Extracted records –
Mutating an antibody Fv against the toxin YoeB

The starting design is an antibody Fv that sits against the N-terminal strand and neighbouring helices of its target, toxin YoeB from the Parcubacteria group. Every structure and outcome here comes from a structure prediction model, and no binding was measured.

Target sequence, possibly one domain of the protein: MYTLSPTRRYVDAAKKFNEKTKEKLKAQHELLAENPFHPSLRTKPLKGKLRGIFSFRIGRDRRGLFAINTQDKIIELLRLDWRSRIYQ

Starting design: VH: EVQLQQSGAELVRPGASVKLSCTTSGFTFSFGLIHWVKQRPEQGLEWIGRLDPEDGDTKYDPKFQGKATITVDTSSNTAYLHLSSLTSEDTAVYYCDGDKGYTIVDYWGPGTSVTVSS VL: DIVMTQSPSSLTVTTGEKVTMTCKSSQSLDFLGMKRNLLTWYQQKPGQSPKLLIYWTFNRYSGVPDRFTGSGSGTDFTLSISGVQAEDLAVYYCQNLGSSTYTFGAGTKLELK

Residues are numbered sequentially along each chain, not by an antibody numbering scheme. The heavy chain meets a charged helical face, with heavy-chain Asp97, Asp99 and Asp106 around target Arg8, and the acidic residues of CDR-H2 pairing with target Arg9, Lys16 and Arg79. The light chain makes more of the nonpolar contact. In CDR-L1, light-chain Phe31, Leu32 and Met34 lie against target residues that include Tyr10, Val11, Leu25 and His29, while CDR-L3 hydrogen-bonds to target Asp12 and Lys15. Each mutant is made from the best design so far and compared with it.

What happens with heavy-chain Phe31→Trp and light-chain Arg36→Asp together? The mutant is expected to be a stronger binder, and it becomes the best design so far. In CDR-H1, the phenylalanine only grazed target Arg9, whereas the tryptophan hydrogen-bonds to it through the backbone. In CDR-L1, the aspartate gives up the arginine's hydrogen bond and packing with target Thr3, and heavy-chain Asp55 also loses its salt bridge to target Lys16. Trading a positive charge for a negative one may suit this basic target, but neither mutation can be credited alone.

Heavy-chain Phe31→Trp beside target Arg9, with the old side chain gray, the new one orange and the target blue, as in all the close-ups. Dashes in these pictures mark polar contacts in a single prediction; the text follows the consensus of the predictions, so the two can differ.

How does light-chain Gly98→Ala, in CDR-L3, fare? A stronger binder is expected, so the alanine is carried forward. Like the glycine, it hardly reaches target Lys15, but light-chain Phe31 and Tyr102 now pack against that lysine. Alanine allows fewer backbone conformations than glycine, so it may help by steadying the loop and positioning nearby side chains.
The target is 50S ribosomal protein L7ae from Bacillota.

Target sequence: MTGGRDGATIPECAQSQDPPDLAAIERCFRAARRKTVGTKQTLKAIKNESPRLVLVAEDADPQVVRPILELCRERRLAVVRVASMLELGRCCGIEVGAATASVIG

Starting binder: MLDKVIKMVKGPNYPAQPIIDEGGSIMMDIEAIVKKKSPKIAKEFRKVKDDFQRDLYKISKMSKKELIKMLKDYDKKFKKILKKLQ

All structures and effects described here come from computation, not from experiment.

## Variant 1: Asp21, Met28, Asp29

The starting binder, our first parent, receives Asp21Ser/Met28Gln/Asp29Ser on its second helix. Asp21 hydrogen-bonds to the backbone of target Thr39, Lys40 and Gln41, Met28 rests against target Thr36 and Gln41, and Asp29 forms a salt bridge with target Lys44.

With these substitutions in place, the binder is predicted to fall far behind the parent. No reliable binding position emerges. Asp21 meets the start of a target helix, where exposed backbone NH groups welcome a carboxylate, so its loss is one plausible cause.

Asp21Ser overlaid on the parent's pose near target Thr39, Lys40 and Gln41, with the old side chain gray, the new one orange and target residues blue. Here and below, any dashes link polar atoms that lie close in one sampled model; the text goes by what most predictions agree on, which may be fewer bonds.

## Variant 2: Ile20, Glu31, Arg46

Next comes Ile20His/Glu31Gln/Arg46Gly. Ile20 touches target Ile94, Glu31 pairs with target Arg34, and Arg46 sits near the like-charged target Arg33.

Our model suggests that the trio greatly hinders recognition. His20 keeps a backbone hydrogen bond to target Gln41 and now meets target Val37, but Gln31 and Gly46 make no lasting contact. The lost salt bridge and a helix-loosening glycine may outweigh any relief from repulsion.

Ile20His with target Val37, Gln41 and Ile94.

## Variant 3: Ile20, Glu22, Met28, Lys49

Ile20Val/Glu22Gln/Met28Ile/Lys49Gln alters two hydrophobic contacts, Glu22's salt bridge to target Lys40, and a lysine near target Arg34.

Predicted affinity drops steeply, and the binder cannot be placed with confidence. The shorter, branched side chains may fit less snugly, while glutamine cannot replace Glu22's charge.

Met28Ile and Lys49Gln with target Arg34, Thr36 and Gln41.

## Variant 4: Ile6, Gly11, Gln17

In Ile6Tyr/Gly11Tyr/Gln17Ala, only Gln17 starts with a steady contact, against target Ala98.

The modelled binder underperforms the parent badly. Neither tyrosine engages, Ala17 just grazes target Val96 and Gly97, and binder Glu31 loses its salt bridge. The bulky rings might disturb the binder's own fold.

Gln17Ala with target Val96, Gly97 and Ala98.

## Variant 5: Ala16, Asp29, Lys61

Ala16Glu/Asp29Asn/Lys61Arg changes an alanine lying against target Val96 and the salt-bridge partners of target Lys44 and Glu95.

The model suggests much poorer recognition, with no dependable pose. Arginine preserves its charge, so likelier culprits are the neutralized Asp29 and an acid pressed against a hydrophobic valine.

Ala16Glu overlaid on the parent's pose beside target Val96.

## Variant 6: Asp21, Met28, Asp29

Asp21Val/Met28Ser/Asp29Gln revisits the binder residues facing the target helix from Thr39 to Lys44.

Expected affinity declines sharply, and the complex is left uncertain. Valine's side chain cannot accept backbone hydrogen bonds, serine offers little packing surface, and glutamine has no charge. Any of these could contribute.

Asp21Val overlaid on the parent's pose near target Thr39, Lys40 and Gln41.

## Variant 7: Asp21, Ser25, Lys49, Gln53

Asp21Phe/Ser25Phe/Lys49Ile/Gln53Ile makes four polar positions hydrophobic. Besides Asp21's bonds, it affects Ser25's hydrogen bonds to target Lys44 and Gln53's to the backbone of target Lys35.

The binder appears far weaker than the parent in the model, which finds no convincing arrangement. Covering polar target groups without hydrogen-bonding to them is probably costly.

Problem statement – Copy out each line of the records where the word "text" appears.

Response to the task –
Heavy-chain Phe31→Trp beside target Arg9, with the old side chain gray, the new one orange and the target blue, as in all the close-ups. Dashes in these pictures mark polar contacts in a single prediction; the text follows the consensus of the predictions, so the two can differ.
Asp21Ser overlaid on the parent's pose near target Thr39, Lys40 and Gln41, with the old side chain gray, the new one orange and target residues blue. Here and below, any dashes link polar atoms that lie close in one sampled model; the text goes by what most predictions agree on, which may be fewer bonds.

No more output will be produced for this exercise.